Reperebilità notturna del lavoratore: non è lavoro straordinario

Reperebilità notturna del lavoratore: non è lavoro straordinario

'Reperebilità notturna del lavoratore: non è lavoro straordinario'
Reperebilità notturna del lavoratore: non è lavoro straordinario

Con la sentenza n. 32418 del 22 novembre 2023, la Corte di Cassazione ha precisato che le ore di reperibilità notturna non vanno pagate con le maggiorazioni contemplate per il lavoro straordinario, bensì con un’indennità, in quanto il lavoratore in quel lasso di tempo non esercita alcuna effettiva attività lavorativa.

IL CASO

I giudici d’appello confermavano la sentenza del Tribunale di rigetto delle domande di alcuni lavoratori lavoratori, vigili del fuoco presso una base militare. Le domande azionate erano volte a ottenere la condanna del datore di lavoro alla modifica della turnazione di lavoro e alla corresponsione delle maggiorazioni previste per il lavoro straordinario per le 8 ore di prestazione notturna svolte per ogni turno di lavoro, con detrazione dell'indennità di pernottamento percepita, previa declaratoria di nullità degli artt. 18 e 54 delle Condizioni di impiego (Normativa per il personale civile non statunitense delle FF. AA. USA in Italia, stipulato con le rappresentanze sindacali ed assimilabile, per quanto qui rileva, a contratto collettivo nazionale di lavoro). I giudici di secondo grado ritenevano non fondata la rivendicazione degli appellanti, nel senso che tale pernottamento sul luogo di lavoro, remunerato con indennità di pernottamento, dovesse essere considerato orario di lavoro effettivo, e, contrariamente, ritenevano si trattasse di periodo di riposo intermedio.

LA CENSURA

I lavoratori proponevano ricorso in Cassazione deducendo la nullità della sentenza impugnata, ex art. 360, n. 4, c.p.c., per violazione e falsa applicazione dell’art. 1 d. lgs. n. 66/2003, ed erroneità e contraddittorietà della motivazione della sentenza, relativamente all'interpretazione della nozione di orario di lavoro operata dalla Corte distrettuale, che aveva qualificato il pernottamento presso la base militare in termini di disagio e non di orario di lavoro, anche in relazione ad altri contratti collettivi (non prodotti) e alla giurisprudenza dell’Unione europea in materia. I ricorrenti asserivano che, in base ai principi espressi dalla Corte di Giustizia UE, i periodi di reperibilità, anche senza permanenza sul luogo di lavoro, devono essere qualificati come orario di lavoro; a maggior ragione, se il lavoratore è obbligato alla presenza fisica sul luogo indicato dal datore di lavoro, manifestando una sostanziale disponibilità nei confronti di quest’ultimo, al fine di intervenire immediatamente in caso di necessità. Inoltre, evidenziavano che, secondo la nozione UE, la definizione di orario di lavoro va intesa in opposizione a quella di riposo, con reciproca esclusione delle due nozioni.

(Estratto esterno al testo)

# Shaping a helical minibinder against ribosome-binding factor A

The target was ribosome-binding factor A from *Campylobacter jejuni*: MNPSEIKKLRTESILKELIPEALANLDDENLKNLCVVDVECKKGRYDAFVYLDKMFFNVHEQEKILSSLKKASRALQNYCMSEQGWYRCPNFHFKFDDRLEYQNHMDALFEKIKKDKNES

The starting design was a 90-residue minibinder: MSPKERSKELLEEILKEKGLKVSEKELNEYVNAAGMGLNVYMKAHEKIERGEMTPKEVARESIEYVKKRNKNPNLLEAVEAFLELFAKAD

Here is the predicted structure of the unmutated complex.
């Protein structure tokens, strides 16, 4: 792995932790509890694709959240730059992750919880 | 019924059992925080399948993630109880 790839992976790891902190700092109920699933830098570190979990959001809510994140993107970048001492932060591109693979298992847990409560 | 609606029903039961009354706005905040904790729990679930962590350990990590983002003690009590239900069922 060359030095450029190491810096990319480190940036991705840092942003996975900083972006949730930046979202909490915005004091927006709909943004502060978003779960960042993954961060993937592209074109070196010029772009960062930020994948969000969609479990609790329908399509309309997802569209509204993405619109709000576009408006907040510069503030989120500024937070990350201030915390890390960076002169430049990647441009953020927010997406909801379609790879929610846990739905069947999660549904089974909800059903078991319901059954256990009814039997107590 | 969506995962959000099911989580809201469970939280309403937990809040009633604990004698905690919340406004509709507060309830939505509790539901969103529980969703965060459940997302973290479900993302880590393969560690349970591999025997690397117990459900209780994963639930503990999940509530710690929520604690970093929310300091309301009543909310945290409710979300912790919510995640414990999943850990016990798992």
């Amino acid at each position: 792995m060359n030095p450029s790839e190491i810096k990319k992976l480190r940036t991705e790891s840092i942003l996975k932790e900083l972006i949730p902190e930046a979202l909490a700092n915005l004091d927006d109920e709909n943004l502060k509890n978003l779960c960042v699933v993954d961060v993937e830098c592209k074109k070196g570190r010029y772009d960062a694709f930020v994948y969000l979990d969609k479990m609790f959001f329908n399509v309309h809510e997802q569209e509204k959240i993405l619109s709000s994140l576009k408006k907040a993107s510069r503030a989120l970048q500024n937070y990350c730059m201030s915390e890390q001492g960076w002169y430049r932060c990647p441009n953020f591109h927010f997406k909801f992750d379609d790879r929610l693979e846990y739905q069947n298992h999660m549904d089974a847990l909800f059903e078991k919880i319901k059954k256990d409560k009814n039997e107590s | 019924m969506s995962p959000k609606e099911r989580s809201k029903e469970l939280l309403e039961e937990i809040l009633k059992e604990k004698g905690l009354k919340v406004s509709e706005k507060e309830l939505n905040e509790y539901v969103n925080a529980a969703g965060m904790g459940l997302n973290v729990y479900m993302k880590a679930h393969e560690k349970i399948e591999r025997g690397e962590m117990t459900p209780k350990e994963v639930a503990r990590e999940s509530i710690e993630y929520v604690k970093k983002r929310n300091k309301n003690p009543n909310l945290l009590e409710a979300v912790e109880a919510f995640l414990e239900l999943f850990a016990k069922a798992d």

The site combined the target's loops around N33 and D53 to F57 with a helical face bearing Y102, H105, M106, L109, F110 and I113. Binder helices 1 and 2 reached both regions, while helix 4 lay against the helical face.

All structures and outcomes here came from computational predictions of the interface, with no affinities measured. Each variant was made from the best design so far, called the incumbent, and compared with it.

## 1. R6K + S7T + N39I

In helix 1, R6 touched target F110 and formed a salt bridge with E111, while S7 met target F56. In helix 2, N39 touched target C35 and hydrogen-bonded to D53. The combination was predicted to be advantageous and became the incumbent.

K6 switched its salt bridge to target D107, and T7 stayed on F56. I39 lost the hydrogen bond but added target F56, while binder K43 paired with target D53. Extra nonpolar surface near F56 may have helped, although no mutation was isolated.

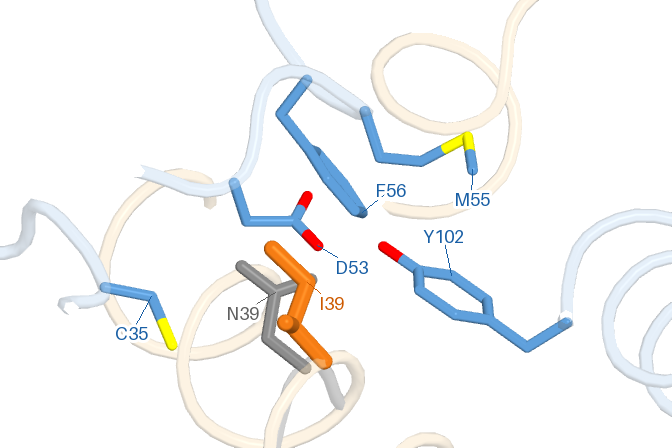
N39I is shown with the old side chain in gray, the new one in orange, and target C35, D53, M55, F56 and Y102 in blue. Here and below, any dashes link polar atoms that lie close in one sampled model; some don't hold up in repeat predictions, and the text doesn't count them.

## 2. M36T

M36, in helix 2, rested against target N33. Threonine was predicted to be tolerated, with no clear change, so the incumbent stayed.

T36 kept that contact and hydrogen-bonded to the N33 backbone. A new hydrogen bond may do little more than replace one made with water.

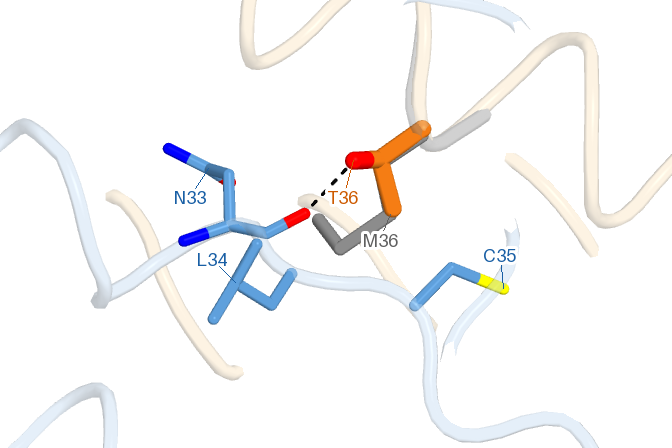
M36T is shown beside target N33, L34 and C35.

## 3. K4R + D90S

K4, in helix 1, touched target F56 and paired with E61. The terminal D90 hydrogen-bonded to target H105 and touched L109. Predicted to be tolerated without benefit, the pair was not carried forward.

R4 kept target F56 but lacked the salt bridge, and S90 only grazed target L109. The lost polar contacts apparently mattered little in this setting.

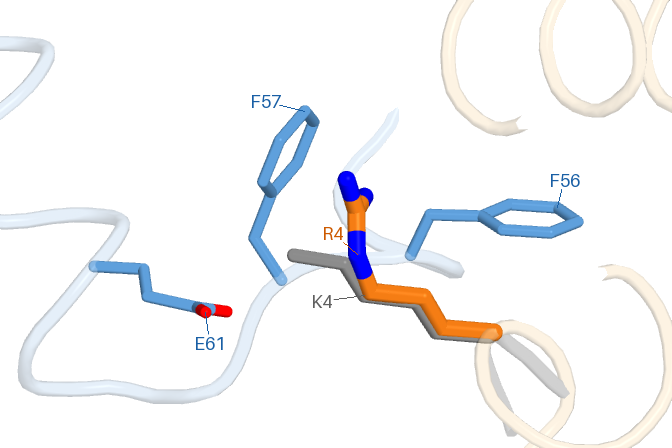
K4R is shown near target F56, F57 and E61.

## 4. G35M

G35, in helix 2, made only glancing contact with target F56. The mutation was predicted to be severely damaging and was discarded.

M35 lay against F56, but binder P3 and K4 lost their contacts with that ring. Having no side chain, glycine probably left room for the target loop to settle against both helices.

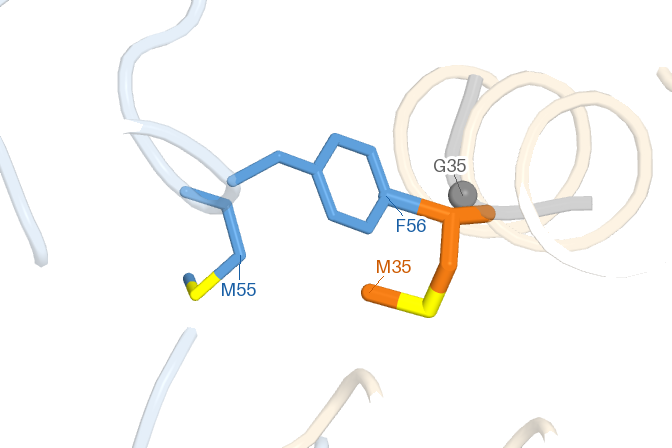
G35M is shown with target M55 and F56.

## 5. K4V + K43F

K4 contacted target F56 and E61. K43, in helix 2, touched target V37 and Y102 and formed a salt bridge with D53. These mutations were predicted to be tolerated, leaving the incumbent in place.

LA PRONUNCIA DELLA CORTE DI CASSAZIONE

I giudici di legittimità confermavano quanto statuito dai giudici di merito, pertanto davano torto ai lavoratori ricorrenti. Gli Ermellini sottolineavano che il periodo di guardia presso il datore di lavoro, deve ritenersi, ai fini della retribuzione, quale periodo durante il quale non viene di regola svolto alcun lavoro effettivo, rispetto ai periodi nel corso dei quali vengono realmente effettuate delle prestazioni di lavoro, e che il mancato pagamento di detta porzione dell’orario lavorativo quale lavoro straordinario, non risulta contrario alla normativa europea e nazionale. L'obbligo di essere fisicamente presente nel luogo stabilito dal datore di lavoro è di natura tale da limitare in modo oggettivo la possibilità del lavoratore di dedicarsi ai propri interessi personali e sociali, pertanto le ore di guardia devono essere ritenute come orario di lavoro. In tali casi, chiarivano i giudici di piazza Cavour, al prestatore di lavoro spetta soltanto un’indennità, piuttosto che le maggiorazioni previste per il lavoro straordinario. Per la Suprema Corte, la ricostruzione dei ricorrenti in termini di dicotomia tra orario di lavoro e periodo di riposo, in base alla normativa dell’Unione europea, come interpretata dalla Corte di Giustizia e come attuata nella normativa italiana, era condivisibile, ma non determinava l’accoglimento della domanda. In virtù di ciò, il Tribunale Supremo rigettava il ricorso dei lavoratori e condannava questi ultimi alla rifusione delle spese del giudizio di legittimità.